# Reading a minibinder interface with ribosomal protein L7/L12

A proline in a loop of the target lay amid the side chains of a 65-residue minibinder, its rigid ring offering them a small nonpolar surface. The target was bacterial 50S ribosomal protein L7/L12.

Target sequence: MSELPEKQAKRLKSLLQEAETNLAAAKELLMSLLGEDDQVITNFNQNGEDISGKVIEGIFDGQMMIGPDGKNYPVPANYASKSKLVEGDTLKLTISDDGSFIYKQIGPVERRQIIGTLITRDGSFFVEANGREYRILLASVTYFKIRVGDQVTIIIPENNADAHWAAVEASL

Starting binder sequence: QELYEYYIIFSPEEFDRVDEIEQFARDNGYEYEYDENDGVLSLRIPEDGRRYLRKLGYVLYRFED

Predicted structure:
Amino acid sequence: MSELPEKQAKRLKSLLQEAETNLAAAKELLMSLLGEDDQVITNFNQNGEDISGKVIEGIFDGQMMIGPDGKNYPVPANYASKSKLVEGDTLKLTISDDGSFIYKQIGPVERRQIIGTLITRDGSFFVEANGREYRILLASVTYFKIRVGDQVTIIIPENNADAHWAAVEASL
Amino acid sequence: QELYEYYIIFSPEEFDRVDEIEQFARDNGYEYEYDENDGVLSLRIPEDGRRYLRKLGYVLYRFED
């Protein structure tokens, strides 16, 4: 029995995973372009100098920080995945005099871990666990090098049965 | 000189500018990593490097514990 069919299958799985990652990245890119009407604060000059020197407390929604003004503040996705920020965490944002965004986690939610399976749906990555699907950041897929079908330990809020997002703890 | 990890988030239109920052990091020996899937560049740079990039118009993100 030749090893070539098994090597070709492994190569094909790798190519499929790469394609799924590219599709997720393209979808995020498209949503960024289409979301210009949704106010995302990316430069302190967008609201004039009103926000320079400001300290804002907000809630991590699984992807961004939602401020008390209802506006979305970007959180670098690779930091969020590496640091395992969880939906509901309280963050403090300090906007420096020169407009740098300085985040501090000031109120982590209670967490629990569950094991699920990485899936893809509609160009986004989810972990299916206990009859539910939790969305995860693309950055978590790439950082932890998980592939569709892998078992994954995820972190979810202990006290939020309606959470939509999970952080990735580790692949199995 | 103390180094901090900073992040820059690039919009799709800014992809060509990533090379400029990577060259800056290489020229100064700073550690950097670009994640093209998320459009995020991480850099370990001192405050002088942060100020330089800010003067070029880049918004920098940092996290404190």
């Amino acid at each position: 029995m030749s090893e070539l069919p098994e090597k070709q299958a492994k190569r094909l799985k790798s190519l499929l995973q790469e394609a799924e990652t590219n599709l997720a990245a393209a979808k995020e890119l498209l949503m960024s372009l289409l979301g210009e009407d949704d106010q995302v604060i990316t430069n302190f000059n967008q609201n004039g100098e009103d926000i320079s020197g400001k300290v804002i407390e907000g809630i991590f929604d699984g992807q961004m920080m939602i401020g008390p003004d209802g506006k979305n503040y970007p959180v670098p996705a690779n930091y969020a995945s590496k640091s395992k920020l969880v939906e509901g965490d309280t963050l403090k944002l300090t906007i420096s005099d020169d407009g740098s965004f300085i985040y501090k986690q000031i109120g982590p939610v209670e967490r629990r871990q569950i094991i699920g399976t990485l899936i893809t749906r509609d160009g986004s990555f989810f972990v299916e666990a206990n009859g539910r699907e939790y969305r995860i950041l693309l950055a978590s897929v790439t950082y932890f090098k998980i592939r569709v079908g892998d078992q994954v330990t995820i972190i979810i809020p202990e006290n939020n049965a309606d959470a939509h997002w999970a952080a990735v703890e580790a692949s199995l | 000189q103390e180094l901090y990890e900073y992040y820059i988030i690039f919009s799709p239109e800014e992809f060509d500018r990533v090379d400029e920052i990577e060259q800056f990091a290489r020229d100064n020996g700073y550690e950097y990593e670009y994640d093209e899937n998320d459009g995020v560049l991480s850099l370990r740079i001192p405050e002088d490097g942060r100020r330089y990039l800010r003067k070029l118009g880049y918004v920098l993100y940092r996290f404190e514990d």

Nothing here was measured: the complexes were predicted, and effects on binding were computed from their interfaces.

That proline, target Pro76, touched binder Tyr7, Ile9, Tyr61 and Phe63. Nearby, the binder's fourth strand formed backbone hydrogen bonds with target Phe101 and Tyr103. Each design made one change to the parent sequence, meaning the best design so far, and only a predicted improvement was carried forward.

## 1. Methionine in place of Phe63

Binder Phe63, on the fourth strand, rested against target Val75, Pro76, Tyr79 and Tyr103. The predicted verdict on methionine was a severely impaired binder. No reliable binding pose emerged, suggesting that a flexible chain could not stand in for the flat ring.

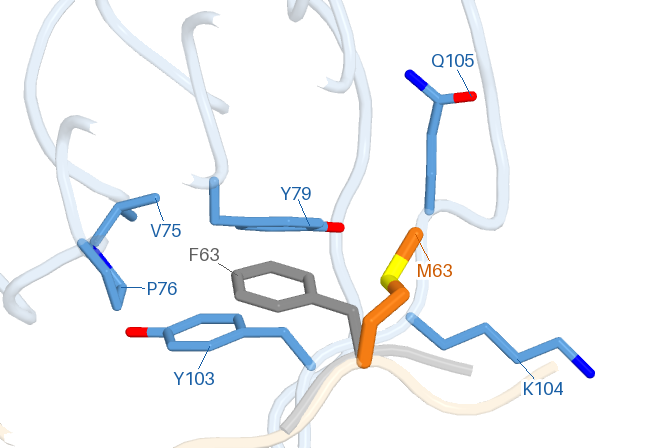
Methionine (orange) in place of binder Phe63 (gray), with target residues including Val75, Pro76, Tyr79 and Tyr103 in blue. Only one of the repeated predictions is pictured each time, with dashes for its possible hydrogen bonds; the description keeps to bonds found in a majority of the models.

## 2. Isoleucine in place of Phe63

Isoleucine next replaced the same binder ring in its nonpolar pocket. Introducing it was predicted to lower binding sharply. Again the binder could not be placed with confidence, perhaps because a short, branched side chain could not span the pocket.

______

# EXERCISE AIM
Set out the material once more, exact in every line, with no images.

# FINISHED EXERCISE
# Reading a minibinder interface with ribosomal protein L7/L12

A proline in a loop of the target lay amid the side chains of a 65-residue minibinder, its rigid ring offering them a small nonpolar surface. The target was bacterial 50S ribosomal protein L7/L12.

Target sequence: MSELPEKQAKRLKSLLQEAETNLAAAKELLMSLLGEDDQVITNFNQNGEDISGKVIEGIFDGQMMIGPDGKNYPVPANYASKSKLVEGDTLKLTISDDGSFIYKQIGPVERRQIIGTLITRDGSFFVEANGREYRILLASVTYFKIRVGDQVTIIIPENNADAHWAAVEASL

Starting binder sequence: QELYEYYIIFSPEEFDRVDEIEQFARDNGYEYEYDENDGVLSLRIPEDGRRYLRKLGYVLYRFED

Predicted structure:
Amino acid sequence: MSELPEKQAKRLKSLLQEAETNLAAAKELLMSLLGEDDQVITNFNQNGEDISGKVIEGIFDGQMMIGPDGKNYPVPANYASKSKLVEGDTLKLTISDDGSFIYKQIGPVERRQIIGTLITRDGSFFVEANGREYRILLASVTYFKIRVGDQVTIIIPENNADAHWAAVEASL
Amino acid sequence: QELYEYYIIFSPEEFDRVDEIEQFARDNGYEYEYDENDGVLSLRIPEDGRRYLRKLGYVLYRFED
């Protein structure tokens, strides 16, 4: 029995995973372009100098920080995945005099871990666990090098049965 | 000189500018990593490097514990 069919299958799985990652990245890119009407604060000059020197407390929604003004503040996705920020965490944002965004986690939610399976749906990555699907950041897929079908330990809020997002703890 | 990890988030239109920052990091020996899937560049740079990039118009993100 030749090893070539098994090597070709492994190569094909790798190519499929790469394609799924590219599709997720393209979808995020498209949503960024289409979301210009949704106010995302990316430069302190967008609201004039009103926000320079400001300290804002907000809630991590699984992807961004939602401020008390209802506006979305970007959180670098690779930091969020590496640091395992969880939906509901309280963050403090300090906007420096020169407009740098300085985040501090000031109120982590209670967490629990569950094991699920990485899936893809509609160009986004989810972990299916206990009859539910939790969305995860693309950055978590790439950082932890998980592939569709892998078992994954995820972190979810202990006290939020309606959470939509999970952080990735580790692949199995 | 103390180094901090900073992040820059690039919009799709800014992809060509990533090379400029990577060259800056290489020229100064700073550690950097670009994640093209998320459009995020991480850099370990001192405050002088942060100020330089800010003067070029880049918004920098940092996290404190």
């Amino acid at each position: 029995m030749s090893e070539l069919p098994e090597k070709q299958a492994k190569r094909l799985k790798s190519l499929l995973q790469e394609a799924e990652t590219n599709l997720a990245a393209a979808k995020e890119l498209l949503m960024s372009l289409l979301g210009e009407d949704d106010q995302v604060i990316t430069n302190f000059n967008q609201n004039g100098e009103d926000i320079s020197g400001k300290v804002i407390e907000g809630i991590f929604d699984g992807q961004m920080m939602i401020g008390p003004d209802g506006k979305n503040y970007p959180v670098p996705a690779n930091y969020a995945s590496k640091s395992k920020l969880v939906e509901g965490d309280t963050l403090k944002l300090t906007i420096s005099d020169d407009g740098s965004f300085i985040y501090k986690q000031i109120g982590p939610v209670e967490r629990r871990q569950i094991i699920g399976t990485l899936i893809t749906r509609d160009g986004s990555f989810f972990v299916e666990a206990n009859g539910r699907e939790y969305r995860i950041l693309l950055a978590s897929v790439t950082y932890f090098k998980i592939r569709v079908g892998d078992q994954v330990t995820i972190i979810i809020p202990e006290n939020n049965a309606d959470a939509h997002w999970a952080a990735v703890e580790a692949s199995l | 000189q103390e180094l901090y990890e900073y992040y820059i988030i690039f919009s799709p239109e800014e992809f060509d500018r990533v090379d400029e920052i990577e060259q800056f990091a290489r020229d100064n020996g700073y550690e950097y990593e670009y994640d093209e899937n998320d459009g995020v560049l991480s850099l370990r740079i001192p405050e002088d490097g942060r100020r330089y990039l800010r003067k070029l118009g880049y918004v920098l993100y940092r996290f404190e514990d």

Nothing here was measured: the complexes were predicted, and effects on binding were computed from their interfaces.

That proline, target Pro76, touched binder Tyr7, Ile9, Tyr61 and Phe63. Nearby, the binder's fourth strand formed backbone hydrogen bonds with target Phe101 and Tyr103. Each design made one change to the parent sequence, meaning the best design so far, and only a predicted improvement was carried forward.

## 1. Methionine in place of Phe63

Binder Phe63, on the fourth strand, rested against target Val75, Pro76, Tyr79 and Tyr103. The predicted verdict on methionine was a severely impaired binder. No reliable binding pose emerged, suggesting that a flexible chain could not stand in for the flat ring.

Methionine (orange) in place of binder Phe63 (gray), with target residues including Val75, Pro76, Tyr79 and Tyr103 in blue. Only one of the repeated predictions is pictured each time, with dashes for its possible hydrogen bonds; the description keeps to bonds found in a majority of the models.

## 2. Isoleucine in place of Phe63

Isoleucine next replaced the same binder ring in its nonpolar pocket. Introducing it was predicted to lower binding sharply. Again the binder could not be placed with confidence, perhaps because a short, branched side chain could not span the pocket.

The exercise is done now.